DATA FOR ANALYSIS Start Marker

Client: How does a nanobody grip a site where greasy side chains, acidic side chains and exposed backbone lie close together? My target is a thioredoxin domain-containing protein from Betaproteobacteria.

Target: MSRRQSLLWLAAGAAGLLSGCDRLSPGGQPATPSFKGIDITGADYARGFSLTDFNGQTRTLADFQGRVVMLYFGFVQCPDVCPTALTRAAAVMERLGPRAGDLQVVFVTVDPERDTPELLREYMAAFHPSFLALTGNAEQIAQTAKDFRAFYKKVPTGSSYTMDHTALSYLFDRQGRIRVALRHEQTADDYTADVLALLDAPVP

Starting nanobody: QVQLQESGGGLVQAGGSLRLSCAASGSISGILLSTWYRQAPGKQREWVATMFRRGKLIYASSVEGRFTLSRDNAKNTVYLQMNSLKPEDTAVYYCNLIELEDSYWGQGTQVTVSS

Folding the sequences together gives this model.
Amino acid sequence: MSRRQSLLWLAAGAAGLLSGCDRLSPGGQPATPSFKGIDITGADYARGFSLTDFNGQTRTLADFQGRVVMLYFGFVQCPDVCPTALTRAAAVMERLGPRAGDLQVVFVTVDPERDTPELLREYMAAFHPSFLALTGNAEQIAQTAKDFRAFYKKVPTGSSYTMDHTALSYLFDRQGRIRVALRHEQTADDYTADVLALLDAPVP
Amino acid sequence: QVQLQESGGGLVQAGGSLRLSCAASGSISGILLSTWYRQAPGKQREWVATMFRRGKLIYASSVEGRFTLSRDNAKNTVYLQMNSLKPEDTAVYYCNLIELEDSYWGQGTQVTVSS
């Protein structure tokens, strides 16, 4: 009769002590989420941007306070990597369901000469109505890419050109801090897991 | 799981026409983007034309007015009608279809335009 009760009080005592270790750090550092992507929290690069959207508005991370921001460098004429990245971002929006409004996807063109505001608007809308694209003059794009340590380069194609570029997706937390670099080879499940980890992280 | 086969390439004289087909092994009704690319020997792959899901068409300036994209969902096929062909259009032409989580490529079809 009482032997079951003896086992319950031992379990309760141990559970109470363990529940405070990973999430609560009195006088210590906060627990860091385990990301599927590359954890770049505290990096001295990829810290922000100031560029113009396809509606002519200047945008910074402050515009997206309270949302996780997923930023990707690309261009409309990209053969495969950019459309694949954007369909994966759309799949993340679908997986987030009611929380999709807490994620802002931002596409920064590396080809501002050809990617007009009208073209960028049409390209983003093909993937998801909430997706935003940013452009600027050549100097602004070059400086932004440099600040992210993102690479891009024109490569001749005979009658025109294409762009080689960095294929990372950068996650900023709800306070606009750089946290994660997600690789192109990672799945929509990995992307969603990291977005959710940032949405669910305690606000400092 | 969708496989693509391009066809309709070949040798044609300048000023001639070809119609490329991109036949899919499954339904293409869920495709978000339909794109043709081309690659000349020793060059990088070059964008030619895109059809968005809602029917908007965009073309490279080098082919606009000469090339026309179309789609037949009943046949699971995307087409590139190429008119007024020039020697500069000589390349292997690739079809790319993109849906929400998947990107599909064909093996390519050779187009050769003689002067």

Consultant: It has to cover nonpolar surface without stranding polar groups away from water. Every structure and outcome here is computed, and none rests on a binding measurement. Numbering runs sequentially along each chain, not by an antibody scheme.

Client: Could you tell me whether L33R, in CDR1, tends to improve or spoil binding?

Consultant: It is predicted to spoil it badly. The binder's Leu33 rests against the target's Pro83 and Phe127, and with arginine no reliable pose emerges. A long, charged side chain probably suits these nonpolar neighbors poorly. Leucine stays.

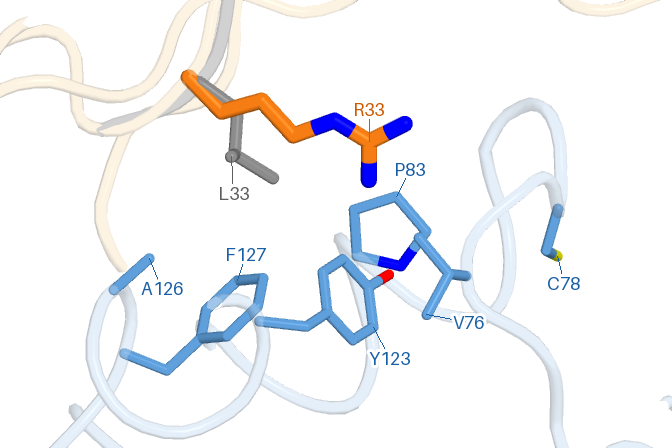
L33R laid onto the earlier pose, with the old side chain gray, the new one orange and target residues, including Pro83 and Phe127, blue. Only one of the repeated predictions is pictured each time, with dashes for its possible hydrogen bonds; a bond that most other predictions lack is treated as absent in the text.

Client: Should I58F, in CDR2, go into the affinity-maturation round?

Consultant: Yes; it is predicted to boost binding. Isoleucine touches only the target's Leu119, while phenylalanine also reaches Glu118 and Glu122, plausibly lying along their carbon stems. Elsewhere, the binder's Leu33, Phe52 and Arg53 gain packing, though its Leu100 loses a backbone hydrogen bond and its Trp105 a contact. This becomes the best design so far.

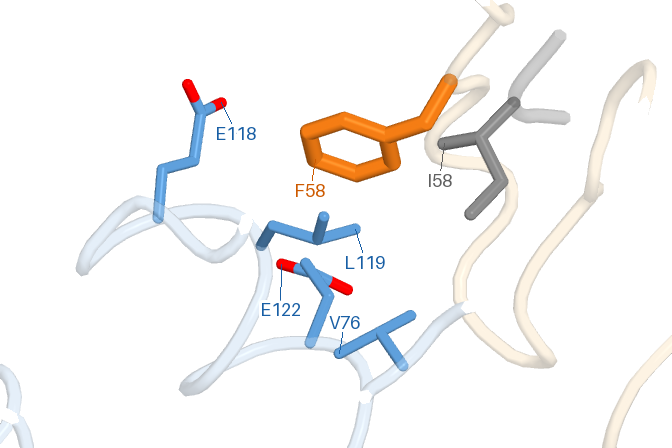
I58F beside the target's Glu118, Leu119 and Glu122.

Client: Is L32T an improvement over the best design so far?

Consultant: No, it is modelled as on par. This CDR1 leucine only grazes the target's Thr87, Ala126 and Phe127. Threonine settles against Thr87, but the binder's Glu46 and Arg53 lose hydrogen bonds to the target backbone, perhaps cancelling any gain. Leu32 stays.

DATA FOR ANALYSIS End Marker

> [REQUIRED ACTION] Check each line above for the string "against" and copy the ones that have it.

> [OUTPUT BELOW]
Consultant: It is predicted to spoil it badly. The binder's Leu33 rests against the target's Pro83 and Phe127, and with arginine no reliable pose emerges. A long, charged side chain probably suits these nonpolar neighbors poorly. Leucine stays.
Consultant: No, it is modelled as on par. This CDR1 leucine only grazes the target's Thr87, Ala126 and Phe127. Threonine settles against Thr87, but the binder's Glu46 and Arg53 lose hydrogen bonds to the target backbone, perhaps cancelling any gain. Leu32 stays.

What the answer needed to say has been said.